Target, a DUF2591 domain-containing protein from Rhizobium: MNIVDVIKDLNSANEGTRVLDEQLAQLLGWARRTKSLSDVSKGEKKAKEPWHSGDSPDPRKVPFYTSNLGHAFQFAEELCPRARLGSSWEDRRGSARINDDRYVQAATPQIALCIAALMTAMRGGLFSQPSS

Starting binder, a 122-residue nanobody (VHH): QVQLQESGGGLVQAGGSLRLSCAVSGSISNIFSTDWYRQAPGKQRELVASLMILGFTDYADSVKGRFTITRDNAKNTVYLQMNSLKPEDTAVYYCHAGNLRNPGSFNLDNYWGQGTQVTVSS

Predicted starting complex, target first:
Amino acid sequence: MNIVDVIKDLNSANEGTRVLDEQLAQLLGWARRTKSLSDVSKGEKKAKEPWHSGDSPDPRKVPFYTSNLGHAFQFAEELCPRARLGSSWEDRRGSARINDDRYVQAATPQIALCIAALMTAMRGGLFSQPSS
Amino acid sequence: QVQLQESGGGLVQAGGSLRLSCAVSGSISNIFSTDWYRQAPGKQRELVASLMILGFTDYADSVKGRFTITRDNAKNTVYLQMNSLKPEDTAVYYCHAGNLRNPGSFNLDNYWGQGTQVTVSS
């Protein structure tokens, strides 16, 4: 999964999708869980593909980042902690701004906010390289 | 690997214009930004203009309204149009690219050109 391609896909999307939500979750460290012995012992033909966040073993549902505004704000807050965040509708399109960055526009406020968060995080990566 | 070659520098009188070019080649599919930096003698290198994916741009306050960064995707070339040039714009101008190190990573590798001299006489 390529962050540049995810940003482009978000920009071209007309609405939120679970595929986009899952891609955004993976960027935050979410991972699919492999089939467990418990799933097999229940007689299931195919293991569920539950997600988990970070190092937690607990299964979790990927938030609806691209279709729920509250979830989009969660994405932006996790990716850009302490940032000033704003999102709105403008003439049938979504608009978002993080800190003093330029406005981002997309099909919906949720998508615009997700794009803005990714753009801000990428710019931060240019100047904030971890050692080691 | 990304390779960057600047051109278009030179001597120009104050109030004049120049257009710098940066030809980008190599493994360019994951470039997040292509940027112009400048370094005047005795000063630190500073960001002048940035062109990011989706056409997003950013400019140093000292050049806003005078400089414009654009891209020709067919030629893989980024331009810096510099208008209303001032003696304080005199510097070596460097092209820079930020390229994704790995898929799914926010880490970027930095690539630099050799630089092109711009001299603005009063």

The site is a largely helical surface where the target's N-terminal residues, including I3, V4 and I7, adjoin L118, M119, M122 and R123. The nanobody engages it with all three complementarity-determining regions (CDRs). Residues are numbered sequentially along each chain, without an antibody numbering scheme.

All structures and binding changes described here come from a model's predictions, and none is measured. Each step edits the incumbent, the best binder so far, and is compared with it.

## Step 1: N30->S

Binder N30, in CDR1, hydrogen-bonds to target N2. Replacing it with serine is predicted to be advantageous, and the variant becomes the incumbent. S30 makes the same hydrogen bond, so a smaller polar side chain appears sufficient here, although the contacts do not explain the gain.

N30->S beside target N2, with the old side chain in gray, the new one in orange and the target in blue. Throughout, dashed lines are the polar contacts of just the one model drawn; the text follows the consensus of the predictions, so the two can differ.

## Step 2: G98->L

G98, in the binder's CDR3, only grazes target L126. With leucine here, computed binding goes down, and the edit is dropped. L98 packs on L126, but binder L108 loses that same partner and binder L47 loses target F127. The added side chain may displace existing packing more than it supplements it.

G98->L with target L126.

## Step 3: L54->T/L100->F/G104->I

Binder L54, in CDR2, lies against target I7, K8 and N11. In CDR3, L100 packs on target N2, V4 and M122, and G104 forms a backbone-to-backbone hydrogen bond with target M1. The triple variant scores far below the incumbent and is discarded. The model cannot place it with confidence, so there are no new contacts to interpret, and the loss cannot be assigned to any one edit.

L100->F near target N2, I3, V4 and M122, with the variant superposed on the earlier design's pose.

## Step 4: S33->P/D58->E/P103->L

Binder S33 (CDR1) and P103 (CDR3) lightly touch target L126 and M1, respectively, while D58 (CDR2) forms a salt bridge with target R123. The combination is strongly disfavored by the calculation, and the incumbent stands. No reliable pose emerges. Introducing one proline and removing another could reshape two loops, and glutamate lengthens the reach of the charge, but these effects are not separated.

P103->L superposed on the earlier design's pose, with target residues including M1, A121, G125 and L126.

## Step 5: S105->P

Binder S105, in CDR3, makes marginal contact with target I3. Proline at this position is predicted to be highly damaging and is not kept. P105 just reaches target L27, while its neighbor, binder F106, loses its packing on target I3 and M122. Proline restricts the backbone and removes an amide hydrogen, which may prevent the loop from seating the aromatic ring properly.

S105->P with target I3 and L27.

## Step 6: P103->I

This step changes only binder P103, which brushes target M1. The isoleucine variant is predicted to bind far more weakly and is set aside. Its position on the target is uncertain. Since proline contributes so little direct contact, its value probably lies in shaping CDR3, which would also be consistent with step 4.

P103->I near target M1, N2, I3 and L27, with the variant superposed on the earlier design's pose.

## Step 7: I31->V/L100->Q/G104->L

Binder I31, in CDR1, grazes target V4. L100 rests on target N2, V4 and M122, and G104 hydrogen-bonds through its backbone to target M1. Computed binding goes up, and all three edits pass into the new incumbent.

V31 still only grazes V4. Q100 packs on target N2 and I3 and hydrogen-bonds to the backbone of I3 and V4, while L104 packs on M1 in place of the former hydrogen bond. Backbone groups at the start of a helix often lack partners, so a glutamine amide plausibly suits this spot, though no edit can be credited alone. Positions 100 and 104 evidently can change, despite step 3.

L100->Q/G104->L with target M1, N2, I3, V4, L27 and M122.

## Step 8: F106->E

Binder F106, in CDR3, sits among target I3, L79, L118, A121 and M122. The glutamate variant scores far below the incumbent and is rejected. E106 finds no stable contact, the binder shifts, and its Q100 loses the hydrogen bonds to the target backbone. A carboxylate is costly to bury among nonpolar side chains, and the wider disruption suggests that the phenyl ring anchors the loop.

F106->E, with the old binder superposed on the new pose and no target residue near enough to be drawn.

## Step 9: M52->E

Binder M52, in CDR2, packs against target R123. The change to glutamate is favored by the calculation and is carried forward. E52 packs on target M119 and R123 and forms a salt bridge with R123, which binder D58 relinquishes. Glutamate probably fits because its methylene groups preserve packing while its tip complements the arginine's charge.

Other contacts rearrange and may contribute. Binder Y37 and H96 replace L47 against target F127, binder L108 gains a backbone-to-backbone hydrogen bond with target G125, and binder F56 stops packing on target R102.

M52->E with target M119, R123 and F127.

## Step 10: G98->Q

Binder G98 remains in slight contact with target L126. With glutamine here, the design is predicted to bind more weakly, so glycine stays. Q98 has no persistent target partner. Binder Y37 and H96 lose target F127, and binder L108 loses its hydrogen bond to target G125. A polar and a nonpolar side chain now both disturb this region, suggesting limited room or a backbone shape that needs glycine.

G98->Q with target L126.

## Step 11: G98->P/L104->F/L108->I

◇ ◇ ◇ ◇

Task to complete: Down to the last line, retype the entries above exactly.

Solution for this problem:
Target, a DUF2591 domain-containing protein from Rhizobium: MNIVDVIKDLNSANEGTRVLDEQLAQLLGWARRTKSLSDVSKGEKKAKEPWHSGDSPDPRKVPFYTSNLGHAFQFAEELCPRARLGSSWEDRRGSARINDDRYVQAATPQIALCIAALMTAMRGGLFSQPSS

Starting binder, a 122-residue nanobody (VHH): QVQLQESGGGLVQAGGSLRLSCAVSGSISNIFSTDWYRQAPGKQRELVASLMILGFTDYADSVKGRFTITRDNAKNTVYLQMNSLKPEDTAVYYCHAGNLRNPGSFNLDNYWGQGTQVTVSS

Predicted starting complex, target first:
Amino acid sequence: MNIVDVIKDLNSANEGTRVLDEQLAQLLGWARRTKSLSDVSKGEKKAKEPWHSGDSPDPRKVPFYTSNLGHAFQFAEELCPRARLGSSWEDRRGSARINDDRYVQAATPQIALCIAALMTAMRGGLFSQPSS
Amino acid sequence: QVQLQESGGGLVQAGGSLRLSCAVSGSISNIFSTDWYRQAPGKQRELVASLMILGFTDYADSVKGRFTITRDNAKNTVYLQMNSLKPEDTAVYYCHAGNLRNPGSFNLDNYWGQGTQVTVSS
């Protein structure tokens, strides 16, 4: 999964999708869980593909980042902690701004906010390289 | 690997214009930004203009309204149009690219050109 391609896909999307939500979750460290012995012992033909966040073993549902505004704000807050965040509708399109960055526009406020968060995080990566 | 070659520098009188070019080649599919930096003698290198994916741009306050960064995707070339040039714009101008190190990573590798001299006489 390529962050540049995810940003482009978000920009071209007309609405939120679970595929986009899952891609955004993976960027935050979410991972699919492999089939467990418990799933097999229940007689299931195919293991569920539950997600988990970070190092937690607990299964979790990927938030609806691209279709729920509250979830989009969660994405932006996790990716850009302490940032000033704003999102709105403008003439049938979504608009978002993080800190003093330029406005981002997309099909919906949720998508615009997700794009803005990714753009801000990428710019931060240019100047904030971890050692080691 | 990304390779960057600047051109278009030179001597120009104050109030004049120049257009710098940066030809980008190599493994360019994951470039997040292509940027112009400048370094005047005795000063630190500073960001002048940035062109990011989706056409997003950013400019140093000292050049806003005078400089414009654009891209020709067919030629893989980024331009810096510099208008209303001032003696304080005199510097070596460097092209820079930020390229994704790995898929799914926010880490970027930095690539630099050799630089092109711009001299603005009063």

The site is a largely helical surface where the target's N-terminal residues, including I3, V4 and I7, adjoin L118, M119, M122 and R123. The nanobody engages it with all three complementarity-determining regions (CDRs). Residues are numbered sequentially along each chain, without an antibody numbering scheme.

All structures and binding changes described here come from a model's predictions, and none is measured. Each step edits the incumbent, the best binder so far, and is compared with it.

## Step 1: N30->S

Binder N30, in CDR1, hydrogen-bonds to target N2. Replacing it with serine is predicted to be advantageous, and the variant becomes the incumbent. S30 makes the same hydrogen bond, so a smaller polar side chain appears sufficient here, although the contacts do not explain the gain.

N30->S beside target N2, with the old side chain in gray, the new one in orange and the target in blue. Throughout, dashed lines are the polar contacts of just the one model drawn; the text follows the consensus of the predictions, so the two can differ.

## Step 2: G98->L

G98, in the binder's CDR3, only grazes target L126. With leucine here, computed binding goes down, and the edit is dropped. L98 packs on L126, but binder L108 loses that same partner and binder L47 loses target F127. The added side chain may displace existing packing more than it supplements it.

G98->L with target L126.

## Step 3: L54->T/L100->F/G104->I

Binder L54, in CDR2, lies against target I7, K8 and N11. In CDR3, L100 packs on target N2, V4 and M122, and G104 forms a backbone-to-backbone hydrogen bond with target M1. The triple variant scores far below the incumbent and is discarded. The model cannot place it with confidence, so there are no new contacts to interpret, and the loss cannot be assigned to any one edit.

L100->F near target N2, I3, V4 and M122, with the variant superposed on the earlier design's pose.

## Step 4: S33->P/D58->E/P103->L

Binder S33 (CDR1) and P103 (CDR3) lightly touch target L126 and M1, respectively, while D58 (CDR2) forms a salt bridge with target R123. The combination is strongly disfavored by the calculation, and the incumbent stands. No reliable pose emerges. Introducing one proline and removing another could reshape two loops, and glutamate lengthens the reach of the charge, but these effects are not separated.

P103->L superposed on the earlier design's pose, with target residues including M1, A121, G125 and L126.

## Step 5: S105->P

Binder S105, in CDR3, makes marginal contact with target I3. Proline at this position is predicted to be highly damaging and is not kept. P105 just reaches target L27, while its neighbor, binder F106, loses its packing on target I3 and M122. Proline restricts the backbone and removes an amide hydrogen, which may prevent the loop from seating the aromatic ring properly.

S105->P with target I3 and L27.

## Step 6: P103->I

This step changes only binder P103, which brushes target M1. The isoleucine variant is predicted to bind far more weakly and is set aside. Its position on the target is uncertain. Since proline contributes so little direct contact, its value probably lies in shaping CDR3, which would also be consistent with step 4.

P103->I near target M1, N2, I3 and L27, with the variant superposed on the earlier design's pose.

## Step 7: I31->V/L100->Q/G104->L

Binder I31, in CDR1, grazes target V4. L100 rests on target N2, V4 and M122, and G104 hydrogen-bonds through its backbone to target M1. Computed binding goes up, and all three edits pass into the new incumbent.

V31 still only grazes V4. Q100 packs on target N2 and I3 and hydrogen-bonds to the backbone of I3 and V4, while L104 packs on M1 in place of the former hydrogen bond. Backbone groups at the start of a helix often lack partners, so a glutamine amide plausibly suits this spot, though no edit can be credited alone. Positions 100 and 104 evidently can change, despite step 3.

L100->Q/G104->L with target M1, N2, I3, V4, L27 and M122.

## Step 8: F106->E

Binder F106, in CDR3, sits among target I3, L79, L118, A121 and M122. The glutamate variant scores far below the incumbent and is rejected. E106 finds no stable contact, the binder shifts, and its Q100 loses the hydrogen bonds to the target backbone. A carboxylate is costly to bury among nonpolar side chains, and the wider disruption suggests that the phenyl ring anchors the loop.

F106->E, with the old binder superposed on the new pose and no target residue near enough to be drawn.

## Step 9: M52->E

Binder M52, in CDR2, packs against target R123. The change to glutamate is favored by the calculation and is carried forward. E52 packs on target M119 and R123 and forms a salt bridge with R123, which binder D58 relinquishes. Glutamate probably fits because its methylene groups preserve packing while its tip complements the arginine's charge.

Other contacts rearrange and may contribute. Binder Y37 and H96 replace L47 against target F127, binder L108 gains a backbone-to-backbone hydrogen bond with target G125, and binder F56 stops packing on target R102.

M52->E with target M119, R123 and F127.

## Step 10: G98->Q

Binder G98 remains in slight contact with target L126. With glutamine here, the design is predicted to bind more weakly, so glycine stays. Q98 has no persistent target partner. Binder Y37 and H96 lose target F127, and binder L108 loses its hydrogen bond to target G125. A polar and a nonpolar side chain now both disturb this region, suggesting limited room or a backbone shape that needs glycine.

G98->Q with target L126.

## Step 11: G98->P/L104->F/L108->I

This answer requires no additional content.